ABOUT THIS EXERCISE:
Please restate, word for word, the lines below that begin at the one with "acid at each" and end at the one with "## Step 1: E56R/E103P". Leave out all other lines.

Source data:
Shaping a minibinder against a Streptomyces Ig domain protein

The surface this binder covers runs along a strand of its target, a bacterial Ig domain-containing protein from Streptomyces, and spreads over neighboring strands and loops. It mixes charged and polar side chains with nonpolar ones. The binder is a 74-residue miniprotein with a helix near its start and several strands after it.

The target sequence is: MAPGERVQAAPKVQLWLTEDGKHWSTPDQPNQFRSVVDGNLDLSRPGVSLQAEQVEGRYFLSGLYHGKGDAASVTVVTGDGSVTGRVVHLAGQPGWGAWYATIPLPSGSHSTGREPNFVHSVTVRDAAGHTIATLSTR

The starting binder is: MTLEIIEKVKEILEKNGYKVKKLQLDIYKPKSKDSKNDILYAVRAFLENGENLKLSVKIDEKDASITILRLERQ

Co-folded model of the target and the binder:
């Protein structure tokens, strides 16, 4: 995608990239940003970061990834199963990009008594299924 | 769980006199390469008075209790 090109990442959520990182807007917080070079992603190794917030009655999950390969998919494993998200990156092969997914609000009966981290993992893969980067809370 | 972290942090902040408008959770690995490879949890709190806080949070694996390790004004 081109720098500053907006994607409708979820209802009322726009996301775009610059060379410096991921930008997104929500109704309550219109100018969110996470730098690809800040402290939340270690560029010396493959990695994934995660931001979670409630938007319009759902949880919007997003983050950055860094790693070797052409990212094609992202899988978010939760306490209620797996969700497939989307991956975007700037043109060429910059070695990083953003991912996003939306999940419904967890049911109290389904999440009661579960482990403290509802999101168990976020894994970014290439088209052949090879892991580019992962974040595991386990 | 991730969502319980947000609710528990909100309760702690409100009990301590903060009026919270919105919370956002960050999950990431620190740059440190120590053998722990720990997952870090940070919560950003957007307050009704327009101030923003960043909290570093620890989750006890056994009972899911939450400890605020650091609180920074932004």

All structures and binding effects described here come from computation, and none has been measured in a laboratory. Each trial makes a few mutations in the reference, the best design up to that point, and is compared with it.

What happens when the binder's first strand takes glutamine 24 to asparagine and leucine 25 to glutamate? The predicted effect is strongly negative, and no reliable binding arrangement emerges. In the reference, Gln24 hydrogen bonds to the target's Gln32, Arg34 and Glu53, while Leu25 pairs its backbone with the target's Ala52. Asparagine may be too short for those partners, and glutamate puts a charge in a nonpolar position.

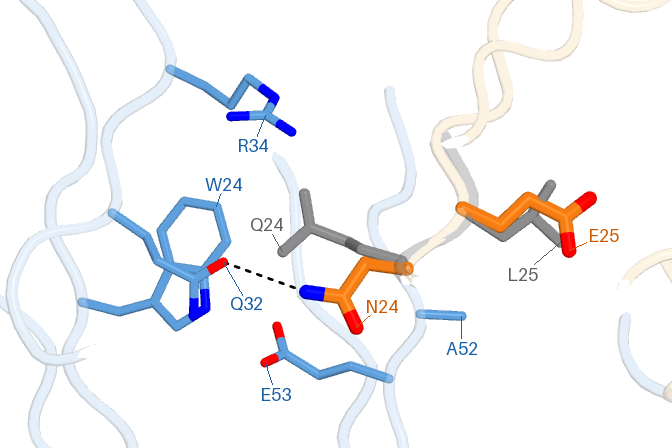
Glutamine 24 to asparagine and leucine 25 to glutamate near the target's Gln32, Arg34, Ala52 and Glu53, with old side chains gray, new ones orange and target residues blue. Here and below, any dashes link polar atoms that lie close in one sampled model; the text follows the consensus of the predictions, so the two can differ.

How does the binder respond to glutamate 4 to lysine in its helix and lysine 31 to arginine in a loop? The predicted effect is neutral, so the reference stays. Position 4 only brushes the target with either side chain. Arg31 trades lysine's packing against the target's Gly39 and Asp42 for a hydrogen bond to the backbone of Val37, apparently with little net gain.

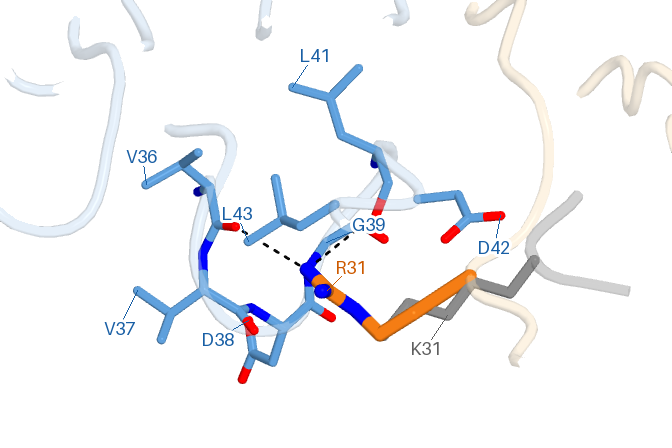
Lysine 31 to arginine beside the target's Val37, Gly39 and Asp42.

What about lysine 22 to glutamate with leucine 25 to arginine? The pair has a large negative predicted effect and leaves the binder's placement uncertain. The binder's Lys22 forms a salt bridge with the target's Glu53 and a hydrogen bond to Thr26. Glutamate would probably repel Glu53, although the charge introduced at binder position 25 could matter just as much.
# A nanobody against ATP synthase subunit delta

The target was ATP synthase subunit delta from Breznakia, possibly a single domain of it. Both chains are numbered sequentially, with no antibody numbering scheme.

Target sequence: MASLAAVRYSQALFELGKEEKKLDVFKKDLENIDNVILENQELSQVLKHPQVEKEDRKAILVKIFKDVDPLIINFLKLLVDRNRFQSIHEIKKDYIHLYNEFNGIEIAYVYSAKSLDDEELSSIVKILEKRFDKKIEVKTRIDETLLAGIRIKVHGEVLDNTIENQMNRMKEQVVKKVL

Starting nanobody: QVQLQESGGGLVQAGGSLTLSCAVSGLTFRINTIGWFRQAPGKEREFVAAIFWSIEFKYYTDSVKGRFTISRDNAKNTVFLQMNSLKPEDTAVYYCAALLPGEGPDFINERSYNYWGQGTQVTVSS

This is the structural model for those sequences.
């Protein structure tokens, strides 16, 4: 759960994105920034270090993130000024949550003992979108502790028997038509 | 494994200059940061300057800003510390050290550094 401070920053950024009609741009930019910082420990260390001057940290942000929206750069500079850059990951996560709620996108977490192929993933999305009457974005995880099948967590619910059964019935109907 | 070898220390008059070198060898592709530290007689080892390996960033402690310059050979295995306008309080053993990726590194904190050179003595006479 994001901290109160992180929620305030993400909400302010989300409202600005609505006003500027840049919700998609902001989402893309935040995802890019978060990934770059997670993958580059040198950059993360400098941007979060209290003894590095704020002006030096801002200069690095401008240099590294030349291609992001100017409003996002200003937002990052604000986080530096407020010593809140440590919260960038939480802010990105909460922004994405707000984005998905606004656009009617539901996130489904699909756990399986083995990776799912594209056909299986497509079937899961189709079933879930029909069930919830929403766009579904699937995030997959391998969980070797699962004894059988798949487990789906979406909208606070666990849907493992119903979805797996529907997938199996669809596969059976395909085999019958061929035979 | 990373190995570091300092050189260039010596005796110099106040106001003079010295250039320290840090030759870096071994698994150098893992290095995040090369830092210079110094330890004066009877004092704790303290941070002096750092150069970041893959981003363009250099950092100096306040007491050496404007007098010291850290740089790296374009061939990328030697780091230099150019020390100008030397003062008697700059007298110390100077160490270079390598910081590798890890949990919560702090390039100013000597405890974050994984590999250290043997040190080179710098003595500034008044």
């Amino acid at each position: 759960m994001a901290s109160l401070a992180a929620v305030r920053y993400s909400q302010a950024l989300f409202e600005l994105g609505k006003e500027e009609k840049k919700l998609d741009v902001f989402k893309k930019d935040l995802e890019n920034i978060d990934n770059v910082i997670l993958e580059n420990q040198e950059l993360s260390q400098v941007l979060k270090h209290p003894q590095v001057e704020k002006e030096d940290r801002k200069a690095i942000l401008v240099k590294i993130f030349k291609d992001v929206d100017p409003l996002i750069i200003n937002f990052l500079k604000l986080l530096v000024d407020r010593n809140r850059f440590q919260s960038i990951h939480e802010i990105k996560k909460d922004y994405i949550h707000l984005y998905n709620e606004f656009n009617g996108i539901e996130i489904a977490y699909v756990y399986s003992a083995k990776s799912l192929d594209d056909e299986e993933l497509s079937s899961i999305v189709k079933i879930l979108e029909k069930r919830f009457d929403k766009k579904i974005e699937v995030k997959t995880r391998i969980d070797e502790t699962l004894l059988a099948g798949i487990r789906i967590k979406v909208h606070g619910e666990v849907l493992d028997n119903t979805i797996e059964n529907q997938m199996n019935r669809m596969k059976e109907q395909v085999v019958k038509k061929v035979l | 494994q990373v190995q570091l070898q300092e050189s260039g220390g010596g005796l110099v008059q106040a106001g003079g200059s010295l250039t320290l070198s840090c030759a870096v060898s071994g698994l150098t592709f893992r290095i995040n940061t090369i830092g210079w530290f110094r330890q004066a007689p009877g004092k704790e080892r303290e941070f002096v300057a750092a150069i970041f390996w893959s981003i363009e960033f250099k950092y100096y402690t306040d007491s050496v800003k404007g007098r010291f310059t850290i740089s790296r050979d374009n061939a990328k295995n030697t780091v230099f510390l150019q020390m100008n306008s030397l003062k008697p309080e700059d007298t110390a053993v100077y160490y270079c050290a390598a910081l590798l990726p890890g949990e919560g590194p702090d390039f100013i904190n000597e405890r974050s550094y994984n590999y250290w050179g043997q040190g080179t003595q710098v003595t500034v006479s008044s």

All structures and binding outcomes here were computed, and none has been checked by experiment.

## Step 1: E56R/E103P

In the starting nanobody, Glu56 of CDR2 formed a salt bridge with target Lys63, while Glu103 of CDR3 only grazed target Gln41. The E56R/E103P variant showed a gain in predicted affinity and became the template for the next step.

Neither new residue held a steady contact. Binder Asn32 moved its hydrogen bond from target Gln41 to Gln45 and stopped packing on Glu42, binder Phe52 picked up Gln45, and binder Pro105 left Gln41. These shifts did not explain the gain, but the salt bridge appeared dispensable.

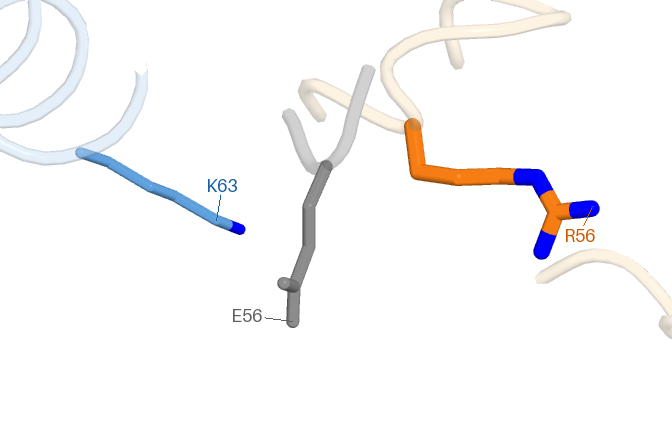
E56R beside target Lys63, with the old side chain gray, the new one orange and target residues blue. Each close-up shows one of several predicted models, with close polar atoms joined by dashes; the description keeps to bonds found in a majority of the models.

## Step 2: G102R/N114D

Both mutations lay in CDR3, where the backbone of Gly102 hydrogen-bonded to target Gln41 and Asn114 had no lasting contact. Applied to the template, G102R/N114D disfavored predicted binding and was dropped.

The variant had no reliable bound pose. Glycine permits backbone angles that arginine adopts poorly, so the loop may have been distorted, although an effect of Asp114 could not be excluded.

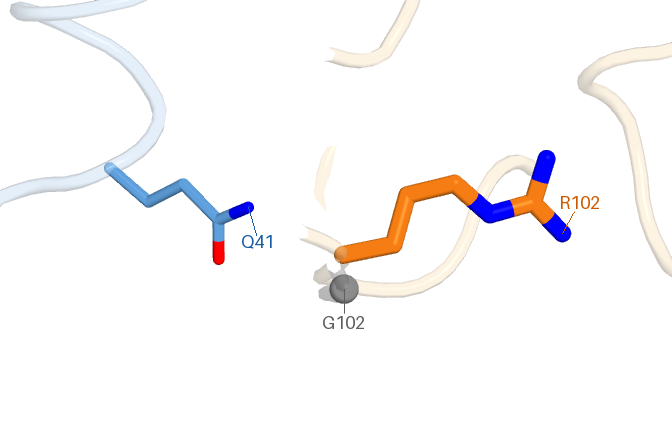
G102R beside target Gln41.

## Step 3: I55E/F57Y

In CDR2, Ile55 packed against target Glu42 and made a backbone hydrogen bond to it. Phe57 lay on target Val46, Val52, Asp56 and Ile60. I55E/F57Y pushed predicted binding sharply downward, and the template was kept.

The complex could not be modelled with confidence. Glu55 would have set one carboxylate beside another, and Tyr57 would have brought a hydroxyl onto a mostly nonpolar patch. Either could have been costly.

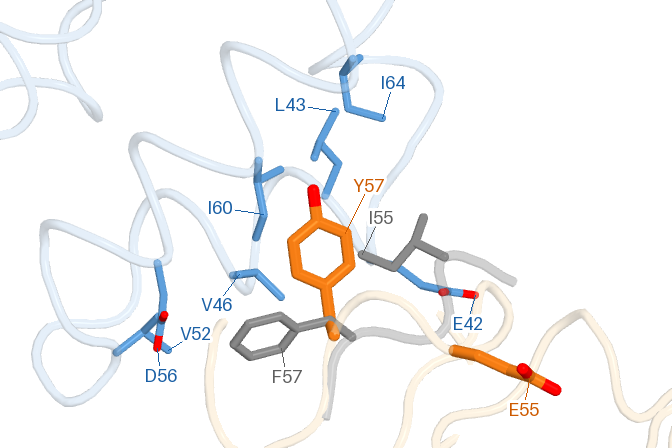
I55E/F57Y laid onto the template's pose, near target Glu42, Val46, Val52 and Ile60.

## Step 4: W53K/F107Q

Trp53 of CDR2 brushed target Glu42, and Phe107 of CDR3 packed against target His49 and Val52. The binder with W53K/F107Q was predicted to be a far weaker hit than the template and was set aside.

SOLUTION TO THE EXERCISE:
């Amino acid at each position: 759960m994001a901290s109160l401070a992180a929620v305030r920053y993400s909400q302010a950024l989300f409202e600005l994105g609505k006003e500027e009609k840049k919700l998609d741009v902001f989402k893309k930019d935040l995802e890019n920034i978060d990934n770059v910082i997670l993958e580059n420990q040198e950059l993360s260390q400098v941007l979060k270090h209290p003894q590095v001057e704020k002006e030096d940290r801002k200069a690095i942000l401008v240099k590294i993130f030349k291609d992001v929206d100017p409003l996002i750069i200003n937002f990052l500079k604000l986080l530096v000024d407020r010593n809140r850059f440590q919260s960038i990951h939480e802010i990105k996560k909460d922004y994405i949550h707000l984005y998905n709620e606004f656009n009617g996108i539901e996130i489904a977490y699909v756990y399986s003992a083995k990776s799912l192929d594209d056909e299986e993933l497509s079937s899961i999305v189709k079933i879930l979108e029909k069930r919830f009457d929403k766009k579904i974005e699937v995030k997959t995880r391998i969980d070797e502790t699962l004894l059988a099948g798949i487990r789906i967590k979406v909208h606070g619910e666990v849907l493992d028997n119903t979805i797996e059964n529907q997938m199996n019935r669809m596969k059976e109907q395909v085999v019958k038509k061929v035979l | 494994q990373v190995q570091l070898q300092e050189s260039g220390g010596g005796l110099v008059q106040a106001g003079g200059s010295l250039t320290l070198s840090c030759a870096v060898s071994g698994l150098t592709f893992r290095i995040n940061t090369i830092g210079w530290f110094r330890q004066a007689p009877g004092k704790e080892r303290e941070f002096v300057a750092a150069i970041f390996w893959s981003i363009e960033f250099k950092y100096y402690t306040d007491s050496v800003k404007g007098r010291f310059t850290i740089s790296r050979d374009n061939a990328k295995n030697t780091v230099f510390l150019q020390m100008n306008s030397l003062k008697p309080e700059d007298t110390a053993v100077y160490y270079c050290a390598a910081l590798l990726p890890g949990e919560g590194p702090d390039f100013i904190n000597e405890r974050s550094y994984n590999y250290w050179g043997q040190g080179t003595q710098v003595t500034v006479s008044s």

All structures and binding outcomes here were computed, and none has been checked by experiment.

## Step 1: E56R/E103P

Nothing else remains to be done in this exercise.